→ **Your task**:
Starting at the line with "Binder L12, in", retype every line through the end of the listing exactly as written, and nothing before it.

→ **Source material**:
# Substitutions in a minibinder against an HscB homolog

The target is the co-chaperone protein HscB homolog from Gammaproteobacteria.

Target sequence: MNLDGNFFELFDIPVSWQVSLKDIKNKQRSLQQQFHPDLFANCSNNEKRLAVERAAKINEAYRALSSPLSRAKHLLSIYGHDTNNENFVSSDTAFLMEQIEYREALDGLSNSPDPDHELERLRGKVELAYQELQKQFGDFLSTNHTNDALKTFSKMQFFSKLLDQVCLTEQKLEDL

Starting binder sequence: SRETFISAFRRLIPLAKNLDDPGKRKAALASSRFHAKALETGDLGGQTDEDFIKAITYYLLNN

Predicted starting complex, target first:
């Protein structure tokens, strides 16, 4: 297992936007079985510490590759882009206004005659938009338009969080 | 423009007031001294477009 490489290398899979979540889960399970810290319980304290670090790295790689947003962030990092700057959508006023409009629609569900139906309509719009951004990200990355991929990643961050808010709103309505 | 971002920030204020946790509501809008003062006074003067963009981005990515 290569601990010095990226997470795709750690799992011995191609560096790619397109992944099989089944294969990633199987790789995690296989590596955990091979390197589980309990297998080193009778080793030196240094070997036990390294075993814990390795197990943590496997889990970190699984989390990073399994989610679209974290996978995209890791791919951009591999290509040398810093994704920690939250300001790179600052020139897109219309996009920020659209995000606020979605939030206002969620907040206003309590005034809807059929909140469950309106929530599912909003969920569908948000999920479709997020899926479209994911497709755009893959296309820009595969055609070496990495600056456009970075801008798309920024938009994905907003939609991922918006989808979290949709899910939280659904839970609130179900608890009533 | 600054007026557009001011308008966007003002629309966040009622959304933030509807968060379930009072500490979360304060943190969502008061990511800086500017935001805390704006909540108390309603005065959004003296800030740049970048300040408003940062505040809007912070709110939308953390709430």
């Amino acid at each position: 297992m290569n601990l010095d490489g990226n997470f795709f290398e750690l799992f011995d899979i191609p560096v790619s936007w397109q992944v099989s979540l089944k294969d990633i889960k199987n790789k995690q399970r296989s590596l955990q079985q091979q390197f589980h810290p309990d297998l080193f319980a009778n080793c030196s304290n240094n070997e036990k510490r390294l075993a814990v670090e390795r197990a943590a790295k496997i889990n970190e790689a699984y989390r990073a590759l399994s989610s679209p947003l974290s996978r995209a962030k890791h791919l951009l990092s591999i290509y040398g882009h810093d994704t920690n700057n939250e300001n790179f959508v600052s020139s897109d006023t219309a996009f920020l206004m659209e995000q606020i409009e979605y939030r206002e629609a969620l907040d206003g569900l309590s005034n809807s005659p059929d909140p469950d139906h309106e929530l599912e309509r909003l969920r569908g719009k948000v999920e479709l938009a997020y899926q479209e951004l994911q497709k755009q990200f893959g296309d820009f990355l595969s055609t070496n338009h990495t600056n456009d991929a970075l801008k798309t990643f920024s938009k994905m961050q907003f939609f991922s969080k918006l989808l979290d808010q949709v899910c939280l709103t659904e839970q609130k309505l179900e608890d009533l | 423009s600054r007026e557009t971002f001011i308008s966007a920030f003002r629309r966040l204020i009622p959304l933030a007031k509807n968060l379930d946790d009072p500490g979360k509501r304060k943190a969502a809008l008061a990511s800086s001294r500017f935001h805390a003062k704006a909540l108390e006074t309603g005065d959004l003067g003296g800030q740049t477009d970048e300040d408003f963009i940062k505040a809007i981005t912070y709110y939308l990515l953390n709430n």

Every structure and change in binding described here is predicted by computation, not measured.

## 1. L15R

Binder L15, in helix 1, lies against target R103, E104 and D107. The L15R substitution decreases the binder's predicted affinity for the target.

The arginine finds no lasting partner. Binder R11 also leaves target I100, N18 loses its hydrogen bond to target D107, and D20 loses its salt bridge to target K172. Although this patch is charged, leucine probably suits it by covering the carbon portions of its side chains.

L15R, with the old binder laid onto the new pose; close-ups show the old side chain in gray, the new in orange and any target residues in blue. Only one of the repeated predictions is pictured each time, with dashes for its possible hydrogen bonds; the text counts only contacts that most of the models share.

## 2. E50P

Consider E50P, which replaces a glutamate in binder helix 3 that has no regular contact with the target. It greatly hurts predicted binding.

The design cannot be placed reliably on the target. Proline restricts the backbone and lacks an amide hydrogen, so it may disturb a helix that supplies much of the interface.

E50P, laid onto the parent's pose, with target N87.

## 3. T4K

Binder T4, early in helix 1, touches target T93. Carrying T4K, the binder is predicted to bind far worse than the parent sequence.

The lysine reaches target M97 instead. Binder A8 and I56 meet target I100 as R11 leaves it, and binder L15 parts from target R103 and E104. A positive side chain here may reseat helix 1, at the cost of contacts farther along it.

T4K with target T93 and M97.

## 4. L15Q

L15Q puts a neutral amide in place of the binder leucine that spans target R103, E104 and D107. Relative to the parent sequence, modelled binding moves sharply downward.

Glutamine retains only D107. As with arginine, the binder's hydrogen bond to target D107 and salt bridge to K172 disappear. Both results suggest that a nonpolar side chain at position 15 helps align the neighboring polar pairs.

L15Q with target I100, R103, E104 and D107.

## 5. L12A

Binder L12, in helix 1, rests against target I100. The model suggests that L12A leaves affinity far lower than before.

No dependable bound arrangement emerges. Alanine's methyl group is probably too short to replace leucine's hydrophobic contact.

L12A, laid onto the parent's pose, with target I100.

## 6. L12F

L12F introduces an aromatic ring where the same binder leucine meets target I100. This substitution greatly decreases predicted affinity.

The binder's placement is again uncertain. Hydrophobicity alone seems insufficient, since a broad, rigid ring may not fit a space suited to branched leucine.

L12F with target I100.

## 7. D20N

→ **Problem solution**:
Binder L12, in helix 1, rests against target I100. The model suggests that L12A leaves affinity far lower than before.

No dependable bound arrangement emerges. Alanine's methyl group is probably too short to replace leucine's hydrophobic contact.

L12A, laid onto the parent's pose, with target I100.

## 6. L12F

L12F introduces an aromatic ring where the same binder leucine meets target I100. This substitution greatly decreases predicted affinity.

The binder's placement is again uncertain. Hydrophobicity alone seems insufficient, since a broad, rigid ring may not fit a space suited to branched leucine.

L12F with target I100.

## 7. D20N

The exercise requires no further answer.